1 Source Solar is in it for the long haul. Headquartered so close to Des Moines, Miller said many of his employees quickly zip down to the statehouse when anything comes up. The company is now one of the most active pro-solar voices in the state, and that exposure will help business even in this slowdown.
“I didn’t think I’d be involved with politics, but it has helped our business tremendously just because we have been in the public eye,” Miller said. “I was in the Washington Post and had people calling from around the country to say, ‘Thank you. Fight the good fight.’ I was not thinking about that when we were fighting and our palms were sweaty and we were shaking, but now I feel like our programs are loaded and we’re ready to educate.”
Solarman says
“The demand fee for the entire month was determined by the highest usage during peak hours of 2 to 7 p.m., Monday through Friday. Customers were charged $9/kW in the summer and $3/kW in cooler months. For example, if a customer’s peak demand was 10 kW on a Friday afternoon, they’d be charged $90 in the summer and $30 in off-months.”

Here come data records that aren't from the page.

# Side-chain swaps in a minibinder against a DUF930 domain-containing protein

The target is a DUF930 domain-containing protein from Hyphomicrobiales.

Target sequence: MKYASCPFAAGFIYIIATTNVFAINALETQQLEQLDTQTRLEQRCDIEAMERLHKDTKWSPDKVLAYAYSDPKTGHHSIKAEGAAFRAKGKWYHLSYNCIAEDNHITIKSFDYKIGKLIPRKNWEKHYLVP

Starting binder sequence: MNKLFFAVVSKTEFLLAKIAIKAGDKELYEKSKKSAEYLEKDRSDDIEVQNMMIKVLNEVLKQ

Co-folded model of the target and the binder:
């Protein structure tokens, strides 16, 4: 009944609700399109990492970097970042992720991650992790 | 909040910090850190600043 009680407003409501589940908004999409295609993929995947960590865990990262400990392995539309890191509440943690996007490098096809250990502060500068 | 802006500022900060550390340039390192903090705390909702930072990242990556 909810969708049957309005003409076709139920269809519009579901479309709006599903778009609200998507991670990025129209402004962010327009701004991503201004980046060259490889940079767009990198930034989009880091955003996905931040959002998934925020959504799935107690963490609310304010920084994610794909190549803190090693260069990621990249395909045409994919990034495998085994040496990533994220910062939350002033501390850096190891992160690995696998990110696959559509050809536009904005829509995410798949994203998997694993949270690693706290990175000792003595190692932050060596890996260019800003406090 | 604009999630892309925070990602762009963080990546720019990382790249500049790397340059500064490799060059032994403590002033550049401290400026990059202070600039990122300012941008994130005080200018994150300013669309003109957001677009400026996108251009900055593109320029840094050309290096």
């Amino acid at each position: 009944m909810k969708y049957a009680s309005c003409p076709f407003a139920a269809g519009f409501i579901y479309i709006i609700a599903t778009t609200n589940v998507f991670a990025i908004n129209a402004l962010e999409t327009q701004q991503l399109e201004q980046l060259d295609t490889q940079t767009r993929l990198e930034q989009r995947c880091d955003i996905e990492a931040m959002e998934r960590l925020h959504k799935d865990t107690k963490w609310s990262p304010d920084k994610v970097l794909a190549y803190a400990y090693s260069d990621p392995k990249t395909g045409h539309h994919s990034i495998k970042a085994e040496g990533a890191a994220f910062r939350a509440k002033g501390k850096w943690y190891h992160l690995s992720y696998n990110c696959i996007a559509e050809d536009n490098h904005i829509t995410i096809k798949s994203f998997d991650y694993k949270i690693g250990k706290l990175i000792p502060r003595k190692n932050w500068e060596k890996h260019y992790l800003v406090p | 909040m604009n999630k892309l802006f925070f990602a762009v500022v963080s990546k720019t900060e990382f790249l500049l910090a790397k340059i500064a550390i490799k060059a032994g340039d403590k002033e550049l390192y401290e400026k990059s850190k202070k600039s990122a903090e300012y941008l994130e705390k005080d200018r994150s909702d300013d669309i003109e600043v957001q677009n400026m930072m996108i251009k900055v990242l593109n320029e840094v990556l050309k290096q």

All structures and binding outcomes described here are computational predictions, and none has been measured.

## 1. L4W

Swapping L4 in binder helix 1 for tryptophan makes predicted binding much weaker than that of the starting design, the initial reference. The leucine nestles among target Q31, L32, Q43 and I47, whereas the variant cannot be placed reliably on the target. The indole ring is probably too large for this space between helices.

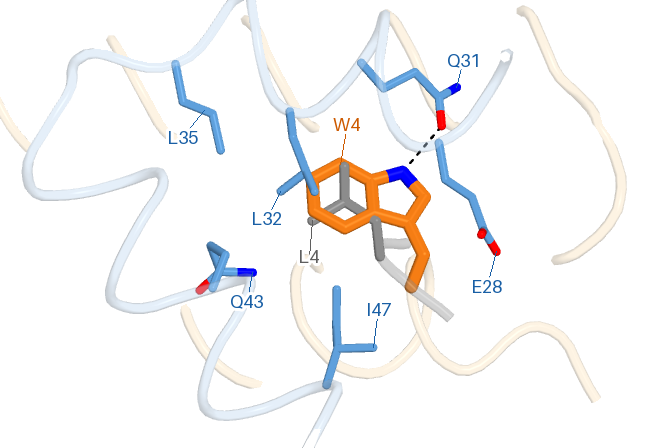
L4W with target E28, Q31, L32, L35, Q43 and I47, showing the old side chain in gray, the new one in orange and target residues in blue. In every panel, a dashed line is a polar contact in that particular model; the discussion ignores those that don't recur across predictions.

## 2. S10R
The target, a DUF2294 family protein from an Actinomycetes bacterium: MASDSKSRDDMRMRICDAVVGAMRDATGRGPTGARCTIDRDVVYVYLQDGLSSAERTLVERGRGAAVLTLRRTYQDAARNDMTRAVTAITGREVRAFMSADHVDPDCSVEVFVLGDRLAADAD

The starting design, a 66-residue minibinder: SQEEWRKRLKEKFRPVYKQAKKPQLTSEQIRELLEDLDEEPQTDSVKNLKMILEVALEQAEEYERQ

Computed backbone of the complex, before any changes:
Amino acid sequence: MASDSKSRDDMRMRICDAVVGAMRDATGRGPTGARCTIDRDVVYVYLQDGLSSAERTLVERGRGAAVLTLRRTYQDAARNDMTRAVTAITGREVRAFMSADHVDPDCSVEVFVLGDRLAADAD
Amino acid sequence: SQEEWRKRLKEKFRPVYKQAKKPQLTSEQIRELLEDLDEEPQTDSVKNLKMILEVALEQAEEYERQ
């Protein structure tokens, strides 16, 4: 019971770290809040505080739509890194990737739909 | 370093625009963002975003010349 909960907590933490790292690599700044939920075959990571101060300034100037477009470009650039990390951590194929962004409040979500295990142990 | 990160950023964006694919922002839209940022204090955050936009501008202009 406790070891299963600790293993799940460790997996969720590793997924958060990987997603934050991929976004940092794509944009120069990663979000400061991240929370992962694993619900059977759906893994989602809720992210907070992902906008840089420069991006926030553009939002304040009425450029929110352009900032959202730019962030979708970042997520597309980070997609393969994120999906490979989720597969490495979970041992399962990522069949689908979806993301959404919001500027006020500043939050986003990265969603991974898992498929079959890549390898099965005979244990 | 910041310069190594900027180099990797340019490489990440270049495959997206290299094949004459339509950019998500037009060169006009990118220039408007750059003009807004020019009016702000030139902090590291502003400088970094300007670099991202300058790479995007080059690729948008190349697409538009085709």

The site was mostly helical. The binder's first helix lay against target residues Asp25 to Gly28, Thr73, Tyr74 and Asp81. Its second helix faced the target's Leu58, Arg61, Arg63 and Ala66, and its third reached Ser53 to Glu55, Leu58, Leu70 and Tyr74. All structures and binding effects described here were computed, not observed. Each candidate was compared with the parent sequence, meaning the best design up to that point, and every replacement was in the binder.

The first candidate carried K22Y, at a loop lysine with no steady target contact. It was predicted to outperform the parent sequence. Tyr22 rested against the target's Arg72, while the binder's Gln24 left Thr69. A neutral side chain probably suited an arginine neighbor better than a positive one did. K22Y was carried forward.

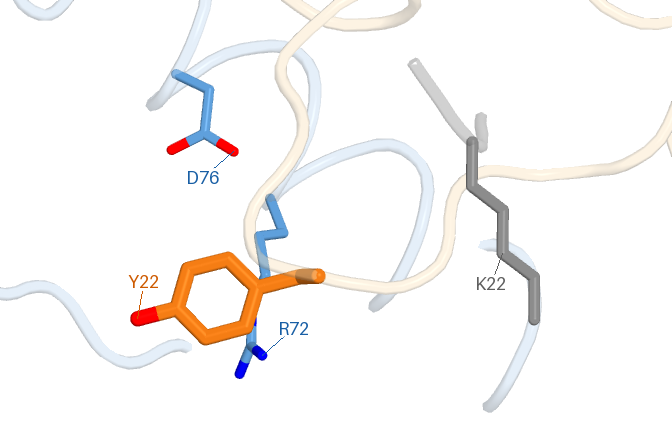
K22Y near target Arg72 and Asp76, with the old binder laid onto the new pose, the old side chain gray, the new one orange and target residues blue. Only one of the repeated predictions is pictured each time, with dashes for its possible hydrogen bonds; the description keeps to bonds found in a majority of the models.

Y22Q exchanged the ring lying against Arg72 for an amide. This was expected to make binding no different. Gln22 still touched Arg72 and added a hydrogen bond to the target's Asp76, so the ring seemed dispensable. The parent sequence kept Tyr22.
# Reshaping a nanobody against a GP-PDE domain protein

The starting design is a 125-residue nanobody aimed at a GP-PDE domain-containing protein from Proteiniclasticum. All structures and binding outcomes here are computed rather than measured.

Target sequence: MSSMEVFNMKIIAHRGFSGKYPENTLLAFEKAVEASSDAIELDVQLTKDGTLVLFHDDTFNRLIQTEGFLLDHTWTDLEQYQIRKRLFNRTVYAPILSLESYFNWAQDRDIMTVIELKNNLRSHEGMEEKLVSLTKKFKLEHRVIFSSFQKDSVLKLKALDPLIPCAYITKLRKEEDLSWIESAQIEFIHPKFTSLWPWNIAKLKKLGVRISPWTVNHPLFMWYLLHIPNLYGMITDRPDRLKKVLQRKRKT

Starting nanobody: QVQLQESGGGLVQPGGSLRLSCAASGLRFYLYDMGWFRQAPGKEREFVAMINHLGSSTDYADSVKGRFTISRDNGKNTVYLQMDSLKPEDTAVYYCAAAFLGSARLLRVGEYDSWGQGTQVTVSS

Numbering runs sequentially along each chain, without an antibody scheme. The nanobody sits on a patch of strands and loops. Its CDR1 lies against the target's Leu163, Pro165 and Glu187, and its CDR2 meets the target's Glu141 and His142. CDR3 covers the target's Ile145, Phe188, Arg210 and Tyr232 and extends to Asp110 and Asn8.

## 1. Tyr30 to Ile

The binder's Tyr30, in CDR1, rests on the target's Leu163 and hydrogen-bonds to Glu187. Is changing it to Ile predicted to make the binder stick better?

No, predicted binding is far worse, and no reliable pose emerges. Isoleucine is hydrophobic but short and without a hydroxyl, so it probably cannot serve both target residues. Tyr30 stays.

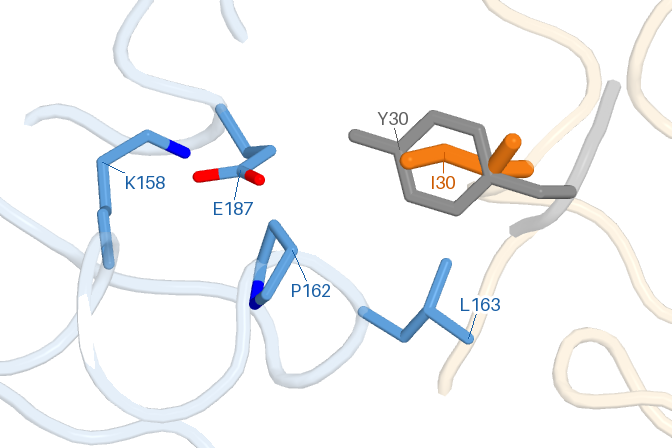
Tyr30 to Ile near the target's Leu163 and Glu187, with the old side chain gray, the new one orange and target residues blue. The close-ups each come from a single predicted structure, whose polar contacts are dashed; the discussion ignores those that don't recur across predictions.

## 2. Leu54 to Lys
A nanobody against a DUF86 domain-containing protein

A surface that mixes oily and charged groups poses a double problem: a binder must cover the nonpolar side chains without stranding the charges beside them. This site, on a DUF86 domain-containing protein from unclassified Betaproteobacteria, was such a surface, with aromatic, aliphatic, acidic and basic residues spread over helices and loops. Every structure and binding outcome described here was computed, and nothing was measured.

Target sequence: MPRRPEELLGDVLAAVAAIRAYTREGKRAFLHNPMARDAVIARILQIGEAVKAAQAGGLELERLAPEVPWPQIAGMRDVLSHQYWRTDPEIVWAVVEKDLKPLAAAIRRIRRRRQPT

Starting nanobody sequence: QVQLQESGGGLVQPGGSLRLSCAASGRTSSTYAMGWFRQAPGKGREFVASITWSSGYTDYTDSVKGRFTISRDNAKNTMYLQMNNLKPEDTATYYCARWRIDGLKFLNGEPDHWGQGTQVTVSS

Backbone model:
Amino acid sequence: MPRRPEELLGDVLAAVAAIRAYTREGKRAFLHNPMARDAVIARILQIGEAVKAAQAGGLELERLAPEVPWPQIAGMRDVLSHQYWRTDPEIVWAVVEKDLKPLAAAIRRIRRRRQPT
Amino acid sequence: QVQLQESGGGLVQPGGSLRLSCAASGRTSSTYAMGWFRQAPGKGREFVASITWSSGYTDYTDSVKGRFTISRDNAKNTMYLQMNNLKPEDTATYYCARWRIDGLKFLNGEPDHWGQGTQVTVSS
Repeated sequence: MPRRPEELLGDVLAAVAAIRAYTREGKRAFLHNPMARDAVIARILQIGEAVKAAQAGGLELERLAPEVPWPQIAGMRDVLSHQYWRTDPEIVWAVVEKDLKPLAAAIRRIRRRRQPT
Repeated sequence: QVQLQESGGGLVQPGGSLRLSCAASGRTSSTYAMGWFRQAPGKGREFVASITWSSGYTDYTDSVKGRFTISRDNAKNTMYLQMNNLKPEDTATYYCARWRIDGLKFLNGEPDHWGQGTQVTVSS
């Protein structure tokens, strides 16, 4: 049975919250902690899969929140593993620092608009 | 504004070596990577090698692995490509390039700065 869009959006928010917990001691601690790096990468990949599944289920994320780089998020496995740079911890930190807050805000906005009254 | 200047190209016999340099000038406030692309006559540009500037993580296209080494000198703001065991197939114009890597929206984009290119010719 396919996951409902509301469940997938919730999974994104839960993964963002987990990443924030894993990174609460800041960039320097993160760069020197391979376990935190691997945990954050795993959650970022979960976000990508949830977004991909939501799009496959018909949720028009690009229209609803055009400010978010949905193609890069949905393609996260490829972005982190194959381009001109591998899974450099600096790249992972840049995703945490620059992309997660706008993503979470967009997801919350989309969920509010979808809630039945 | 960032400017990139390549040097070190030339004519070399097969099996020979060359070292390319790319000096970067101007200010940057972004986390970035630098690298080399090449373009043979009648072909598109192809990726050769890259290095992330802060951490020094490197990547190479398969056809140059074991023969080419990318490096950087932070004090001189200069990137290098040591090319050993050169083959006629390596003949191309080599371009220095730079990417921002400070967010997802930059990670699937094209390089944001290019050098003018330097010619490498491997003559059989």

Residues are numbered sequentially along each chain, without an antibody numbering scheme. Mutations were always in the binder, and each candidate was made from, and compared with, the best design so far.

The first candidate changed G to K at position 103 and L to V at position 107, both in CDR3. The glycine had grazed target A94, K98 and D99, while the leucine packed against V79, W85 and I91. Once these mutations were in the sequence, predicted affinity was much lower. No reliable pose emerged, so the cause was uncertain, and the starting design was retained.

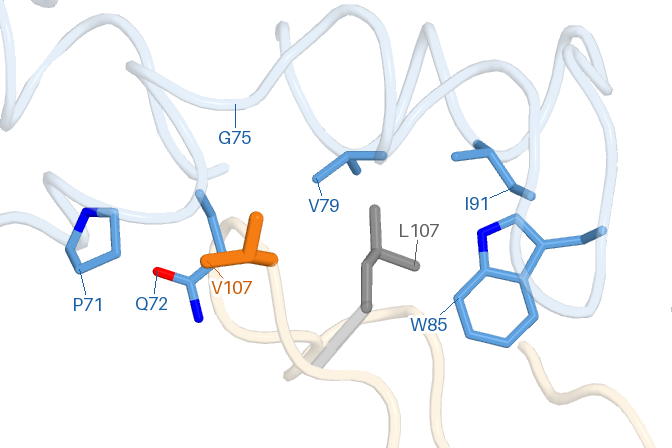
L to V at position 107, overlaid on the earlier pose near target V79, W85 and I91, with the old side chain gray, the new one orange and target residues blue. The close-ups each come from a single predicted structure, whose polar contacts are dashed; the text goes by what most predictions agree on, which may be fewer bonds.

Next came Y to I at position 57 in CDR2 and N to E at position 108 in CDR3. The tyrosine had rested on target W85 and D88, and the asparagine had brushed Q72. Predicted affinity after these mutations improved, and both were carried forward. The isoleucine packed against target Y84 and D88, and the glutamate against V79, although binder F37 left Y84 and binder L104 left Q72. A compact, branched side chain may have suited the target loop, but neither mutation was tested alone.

This and the rate spiking TOU programs becoming popular with electric utilities are the reasons to one’s own solar PV system with smart energy storage system. One can monitor the “flow” of power to and from the utility. A smart ESS with its own onboard hybrid inverter should be able to soften or eliminate these “peak demand charges”. A smart ESS should also be able to use the grid itself for arbitrage where off peak or super off peak electricity is used to charge the battery pack for the next days energy use. In the instance above, one could store most of the daily solar PV in the battery pack while using the (grid) power during the peak solar generation period of the day to run the house and sync up and use the stored battery power from the 2 to 7 PM hours when solar PV generation is “rolling off” for the day. At say midnight, if the utility has super off peak electricity pricing, charge the ESS battery for the next mornings “wake up” energy use time of day, just before solar PV starts to generate good usable power.